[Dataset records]
►

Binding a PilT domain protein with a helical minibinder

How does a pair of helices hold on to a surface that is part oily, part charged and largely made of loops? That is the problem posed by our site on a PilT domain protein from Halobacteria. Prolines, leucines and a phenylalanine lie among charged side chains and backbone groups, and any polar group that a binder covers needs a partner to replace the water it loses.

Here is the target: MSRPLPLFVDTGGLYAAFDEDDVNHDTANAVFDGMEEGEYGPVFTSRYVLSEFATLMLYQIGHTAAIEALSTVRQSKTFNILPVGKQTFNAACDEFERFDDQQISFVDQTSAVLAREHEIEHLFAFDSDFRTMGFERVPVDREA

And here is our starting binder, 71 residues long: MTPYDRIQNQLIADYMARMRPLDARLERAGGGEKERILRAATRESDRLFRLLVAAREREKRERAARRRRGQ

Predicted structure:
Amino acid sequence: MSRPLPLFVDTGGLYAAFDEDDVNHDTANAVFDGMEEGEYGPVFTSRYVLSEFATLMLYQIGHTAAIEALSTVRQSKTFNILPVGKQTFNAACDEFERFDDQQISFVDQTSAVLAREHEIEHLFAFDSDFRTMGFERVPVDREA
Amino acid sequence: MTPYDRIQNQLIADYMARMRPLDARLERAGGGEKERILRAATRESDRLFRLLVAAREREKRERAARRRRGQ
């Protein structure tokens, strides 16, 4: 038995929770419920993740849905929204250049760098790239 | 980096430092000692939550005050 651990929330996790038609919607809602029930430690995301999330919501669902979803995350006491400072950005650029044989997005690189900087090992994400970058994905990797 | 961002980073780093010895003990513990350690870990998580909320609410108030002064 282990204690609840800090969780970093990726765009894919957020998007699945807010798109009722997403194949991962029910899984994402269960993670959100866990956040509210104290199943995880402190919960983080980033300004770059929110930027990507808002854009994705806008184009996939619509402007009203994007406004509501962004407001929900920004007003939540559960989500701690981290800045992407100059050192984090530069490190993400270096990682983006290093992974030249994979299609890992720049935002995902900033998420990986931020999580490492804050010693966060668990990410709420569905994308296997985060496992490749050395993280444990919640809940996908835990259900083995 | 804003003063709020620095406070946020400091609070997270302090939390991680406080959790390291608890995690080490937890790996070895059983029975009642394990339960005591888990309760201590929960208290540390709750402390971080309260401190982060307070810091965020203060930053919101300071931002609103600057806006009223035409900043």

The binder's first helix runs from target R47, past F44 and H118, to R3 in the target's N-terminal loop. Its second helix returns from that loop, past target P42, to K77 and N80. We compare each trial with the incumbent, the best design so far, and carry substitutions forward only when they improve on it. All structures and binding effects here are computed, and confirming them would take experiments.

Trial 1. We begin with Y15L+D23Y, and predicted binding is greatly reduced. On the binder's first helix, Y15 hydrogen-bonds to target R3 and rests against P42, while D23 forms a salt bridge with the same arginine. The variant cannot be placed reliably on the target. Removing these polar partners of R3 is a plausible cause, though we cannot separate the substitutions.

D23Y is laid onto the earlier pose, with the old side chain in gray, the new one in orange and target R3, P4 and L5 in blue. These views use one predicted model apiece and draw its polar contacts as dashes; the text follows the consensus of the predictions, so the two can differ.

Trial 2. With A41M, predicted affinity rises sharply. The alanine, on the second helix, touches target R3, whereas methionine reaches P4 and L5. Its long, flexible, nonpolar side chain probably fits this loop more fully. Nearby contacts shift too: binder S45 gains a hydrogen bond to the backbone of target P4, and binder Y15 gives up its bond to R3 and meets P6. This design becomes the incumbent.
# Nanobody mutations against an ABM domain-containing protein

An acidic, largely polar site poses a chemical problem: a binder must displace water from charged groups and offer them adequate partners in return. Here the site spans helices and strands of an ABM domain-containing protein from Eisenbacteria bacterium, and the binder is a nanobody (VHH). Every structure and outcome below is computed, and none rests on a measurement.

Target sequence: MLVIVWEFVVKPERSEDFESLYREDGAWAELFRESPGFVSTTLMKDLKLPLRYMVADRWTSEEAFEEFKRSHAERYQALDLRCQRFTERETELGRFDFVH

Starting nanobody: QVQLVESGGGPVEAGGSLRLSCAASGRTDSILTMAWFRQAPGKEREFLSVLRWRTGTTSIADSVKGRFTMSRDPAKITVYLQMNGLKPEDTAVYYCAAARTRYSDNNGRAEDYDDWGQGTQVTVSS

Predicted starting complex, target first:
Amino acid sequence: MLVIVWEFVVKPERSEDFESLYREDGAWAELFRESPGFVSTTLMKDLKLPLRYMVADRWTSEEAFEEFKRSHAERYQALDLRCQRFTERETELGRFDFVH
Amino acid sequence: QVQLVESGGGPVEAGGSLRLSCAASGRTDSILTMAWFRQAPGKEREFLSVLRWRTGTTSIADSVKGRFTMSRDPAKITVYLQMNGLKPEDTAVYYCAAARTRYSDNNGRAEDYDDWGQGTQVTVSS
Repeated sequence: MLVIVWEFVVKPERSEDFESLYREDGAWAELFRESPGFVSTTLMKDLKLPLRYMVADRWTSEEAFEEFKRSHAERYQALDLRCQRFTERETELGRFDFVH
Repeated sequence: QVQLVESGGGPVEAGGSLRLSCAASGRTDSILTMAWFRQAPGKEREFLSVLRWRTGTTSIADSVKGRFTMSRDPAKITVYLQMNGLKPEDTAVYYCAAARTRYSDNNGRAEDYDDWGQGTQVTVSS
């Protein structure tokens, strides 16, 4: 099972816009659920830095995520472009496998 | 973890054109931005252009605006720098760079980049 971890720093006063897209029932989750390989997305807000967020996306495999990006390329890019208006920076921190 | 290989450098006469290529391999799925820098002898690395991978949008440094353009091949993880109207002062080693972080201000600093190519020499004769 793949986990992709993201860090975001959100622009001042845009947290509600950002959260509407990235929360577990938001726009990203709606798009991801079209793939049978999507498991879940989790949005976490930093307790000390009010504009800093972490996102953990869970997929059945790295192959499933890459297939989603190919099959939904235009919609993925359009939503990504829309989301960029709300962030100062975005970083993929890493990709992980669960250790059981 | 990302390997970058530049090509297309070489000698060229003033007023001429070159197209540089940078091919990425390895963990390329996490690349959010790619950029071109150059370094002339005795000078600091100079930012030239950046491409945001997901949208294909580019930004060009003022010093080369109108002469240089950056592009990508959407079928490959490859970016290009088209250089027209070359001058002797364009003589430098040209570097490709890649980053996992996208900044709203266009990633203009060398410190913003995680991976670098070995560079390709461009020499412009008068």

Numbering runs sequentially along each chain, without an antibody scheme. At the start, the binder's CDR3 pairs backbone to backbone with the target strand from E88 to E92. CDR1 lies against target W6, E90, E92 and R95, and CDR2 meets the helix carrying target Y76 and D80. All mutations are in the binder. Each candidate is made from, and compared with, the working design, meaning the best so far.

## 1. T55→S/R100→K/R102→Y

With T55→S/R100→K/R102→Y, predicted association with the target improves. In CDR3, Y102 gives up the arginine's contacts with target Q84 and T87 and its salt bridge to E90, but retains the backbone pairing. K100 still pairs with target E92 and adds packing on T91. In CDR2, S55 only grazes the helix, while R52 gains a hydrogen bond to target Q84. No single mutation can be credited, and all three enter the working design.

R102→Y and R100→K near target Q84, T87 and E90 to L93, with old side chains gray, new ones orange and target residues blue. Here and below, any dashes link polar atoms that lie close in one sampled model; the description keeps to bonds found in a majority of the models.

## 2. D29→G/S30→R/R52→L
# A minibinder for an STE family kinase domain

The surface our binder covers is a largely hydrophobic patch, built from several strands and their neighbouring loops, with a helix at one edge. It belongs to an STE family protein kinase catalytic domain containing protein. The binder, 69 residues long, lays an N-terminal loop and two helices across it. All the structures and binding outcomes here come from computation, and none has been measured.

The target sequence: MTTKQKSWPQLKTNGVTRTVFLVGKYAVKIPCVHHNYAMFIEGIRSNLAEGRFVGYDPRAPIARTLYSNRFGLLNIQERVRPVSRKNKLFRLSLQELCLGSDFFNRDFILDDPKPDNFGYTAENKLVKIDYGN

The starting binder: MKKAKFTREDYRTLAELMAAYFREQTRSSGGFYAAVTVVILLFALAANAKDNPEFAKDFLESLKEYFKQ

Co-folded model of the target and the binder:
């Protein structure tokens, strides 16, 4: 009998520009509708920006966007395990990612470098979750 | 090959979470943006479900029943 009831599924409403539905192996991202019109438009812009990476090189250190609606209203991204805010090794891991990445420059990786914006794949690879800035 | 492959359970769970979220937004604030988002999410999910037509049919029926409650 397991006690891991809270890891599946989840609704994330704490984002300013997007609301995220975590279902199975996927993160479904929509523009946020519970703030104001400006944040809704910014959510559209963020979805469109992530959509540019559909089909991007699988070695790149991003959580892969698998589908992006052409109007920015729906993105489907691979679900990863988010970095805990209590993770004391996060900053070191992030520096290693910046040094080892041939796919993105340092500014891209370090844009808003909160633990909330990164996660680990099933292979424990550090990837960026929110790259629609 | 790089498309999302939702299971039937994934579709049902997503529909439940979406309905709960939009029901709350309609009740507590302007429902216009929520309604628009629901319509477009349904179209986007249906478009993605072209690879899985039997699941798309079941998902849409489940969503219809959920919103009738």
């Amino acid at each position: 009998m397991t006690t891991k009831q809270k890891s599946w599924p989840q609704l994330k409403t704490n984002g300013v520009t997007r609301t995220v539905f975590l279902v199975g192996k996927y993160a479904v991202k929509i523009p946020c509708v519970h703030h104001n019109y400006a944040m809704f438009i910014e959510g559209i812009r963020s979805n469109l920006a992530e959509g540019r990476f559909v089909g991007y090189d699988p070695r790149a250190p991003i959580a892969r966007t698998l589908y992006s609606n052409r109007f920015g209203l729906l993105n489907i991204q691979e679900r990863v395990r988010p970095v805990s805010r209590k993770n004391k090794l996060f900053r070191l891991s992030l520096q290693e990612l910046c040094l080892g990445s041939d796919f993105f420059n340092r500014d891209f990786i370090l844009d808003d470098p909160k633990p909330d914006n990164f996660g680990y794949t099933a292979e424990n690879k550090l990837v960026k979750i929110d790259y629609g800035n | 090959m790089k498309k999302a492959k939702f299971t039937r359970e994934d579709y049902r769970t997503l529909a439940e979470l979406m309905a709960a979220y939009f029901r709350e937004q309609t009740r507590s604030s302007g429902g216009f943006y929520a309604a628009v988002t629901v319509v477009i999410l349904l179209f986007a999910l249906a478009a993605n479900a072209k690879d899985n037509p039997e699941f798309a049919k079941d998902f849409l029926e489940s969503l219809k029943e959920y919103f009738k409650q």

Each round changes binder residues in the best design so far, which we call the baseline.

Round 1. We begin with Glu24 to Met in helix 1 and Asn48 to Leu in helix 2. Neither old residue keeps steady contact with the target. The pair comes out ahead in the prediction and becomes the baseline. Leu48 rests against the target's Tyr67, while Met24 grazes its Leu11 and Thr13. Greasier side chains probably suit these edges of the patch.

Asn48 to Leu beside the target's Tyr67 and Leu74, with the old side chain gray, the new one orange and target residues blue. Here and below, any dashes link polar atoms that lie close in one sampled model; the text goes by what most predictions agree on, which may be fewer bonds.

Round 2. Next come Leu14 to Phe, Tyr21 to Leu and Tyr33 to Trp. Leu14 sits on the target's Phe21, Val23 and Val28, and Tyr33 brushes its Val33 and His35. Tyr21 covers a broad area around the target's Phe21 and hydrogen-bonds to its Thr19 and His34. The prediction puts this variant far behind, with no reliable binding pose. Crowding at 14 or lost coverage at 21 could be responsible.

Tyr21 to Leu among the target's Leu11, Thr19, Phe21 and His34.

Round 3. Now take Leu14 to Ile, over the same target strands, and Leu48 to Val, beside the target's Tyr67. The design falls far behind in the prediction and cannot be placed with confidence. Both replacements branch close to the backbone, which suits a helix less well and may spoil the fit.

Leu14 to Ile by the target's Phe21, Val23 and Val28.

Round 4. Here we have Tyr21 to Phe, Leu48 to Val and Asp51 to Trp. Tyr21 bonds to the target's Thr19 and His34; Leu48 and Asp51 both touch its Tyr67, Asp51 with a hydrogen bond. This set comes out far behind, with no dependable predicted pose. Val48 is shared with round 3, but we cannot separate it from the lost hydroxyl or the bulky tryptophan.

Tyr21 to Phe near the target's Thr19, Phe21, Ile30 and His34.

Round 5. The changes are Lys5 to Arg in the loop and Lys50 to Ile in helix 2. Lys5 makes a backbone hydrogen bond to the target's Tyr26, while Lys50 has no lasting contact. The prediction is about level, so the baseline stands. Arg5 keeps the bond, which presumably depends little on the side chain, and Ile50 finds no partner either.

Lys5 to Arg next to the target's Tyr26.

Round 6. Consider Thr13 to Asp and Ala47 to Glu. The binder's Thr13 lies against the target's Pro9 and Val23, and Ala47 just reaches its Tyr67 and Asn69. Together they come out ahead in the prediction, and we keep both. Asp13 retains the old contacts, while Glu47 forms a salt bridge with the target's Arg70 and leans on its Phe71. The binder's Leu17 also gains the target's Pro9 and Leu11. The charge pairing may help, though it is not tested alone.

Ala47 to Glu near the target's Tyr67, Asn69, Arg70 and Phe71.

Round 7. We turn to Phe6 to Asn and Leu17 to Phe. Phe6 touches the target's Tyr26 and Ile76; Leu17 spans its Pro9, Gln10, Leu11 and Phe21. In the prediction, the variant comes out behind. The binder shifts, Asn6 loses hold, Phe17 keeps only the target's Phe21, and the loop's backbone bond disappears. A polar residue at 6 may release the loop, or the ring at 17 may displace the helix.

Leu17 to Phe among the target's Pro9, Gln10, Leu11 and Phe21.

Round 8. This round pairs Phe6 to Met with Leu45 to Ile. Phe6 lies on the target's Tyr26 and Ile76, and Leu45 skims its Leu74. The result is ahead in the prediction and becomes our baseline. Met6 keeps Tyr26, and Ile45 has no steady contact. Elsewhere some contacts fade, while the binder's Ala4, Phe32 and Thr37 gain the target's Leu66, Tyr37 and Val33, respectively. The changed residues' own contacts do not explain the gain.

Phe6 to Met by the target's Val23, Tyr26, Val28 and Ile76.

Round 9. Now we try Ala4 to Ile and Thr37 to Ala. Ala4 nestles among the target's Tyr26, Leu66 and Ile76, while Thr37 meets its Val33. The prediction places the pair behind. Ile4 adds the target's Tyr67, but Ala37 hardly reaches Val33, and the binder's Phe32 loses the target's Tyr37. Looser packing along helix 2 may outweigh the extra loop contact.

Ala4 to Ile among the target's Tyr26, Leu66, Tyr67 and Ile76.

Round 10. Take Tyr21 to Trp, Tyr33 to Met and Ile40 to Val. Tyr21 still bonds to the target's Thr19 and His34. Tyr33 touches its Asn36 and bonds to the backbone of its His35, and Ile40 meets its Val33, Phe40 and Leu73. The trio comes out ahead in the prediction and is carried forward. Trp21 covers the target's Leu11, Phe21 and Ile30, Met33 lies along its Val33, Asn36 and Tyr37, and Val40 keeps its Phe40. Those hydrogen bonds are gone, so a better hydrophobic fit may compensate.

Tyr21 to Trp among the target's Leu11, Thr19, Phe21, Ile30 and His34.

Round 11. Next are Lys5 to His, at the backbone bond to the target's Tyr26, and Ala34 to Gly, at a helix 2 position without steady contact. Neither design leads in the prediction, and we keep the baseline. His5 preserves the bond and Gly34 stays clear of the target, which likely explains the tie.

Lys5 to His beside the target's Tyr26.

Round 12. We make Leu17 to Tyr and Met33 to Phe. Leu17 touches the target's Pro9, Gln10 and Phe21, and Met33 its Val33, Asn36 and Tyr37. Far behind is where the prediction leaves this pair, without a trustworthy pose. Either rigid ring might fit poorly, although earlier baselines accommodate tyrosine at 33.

◄

◆ Your goal ◆
Out of the entries above, write out only the lines between the line holding "## 2. D29→G/S30→R/R52→L" and the line holding "# A minibinder", inclusive, each exactly as given.

◆ Answer for this exercise ◆
## 2. D29→G/S30→R/R52→L
# A minibinder for an STE family kinase domain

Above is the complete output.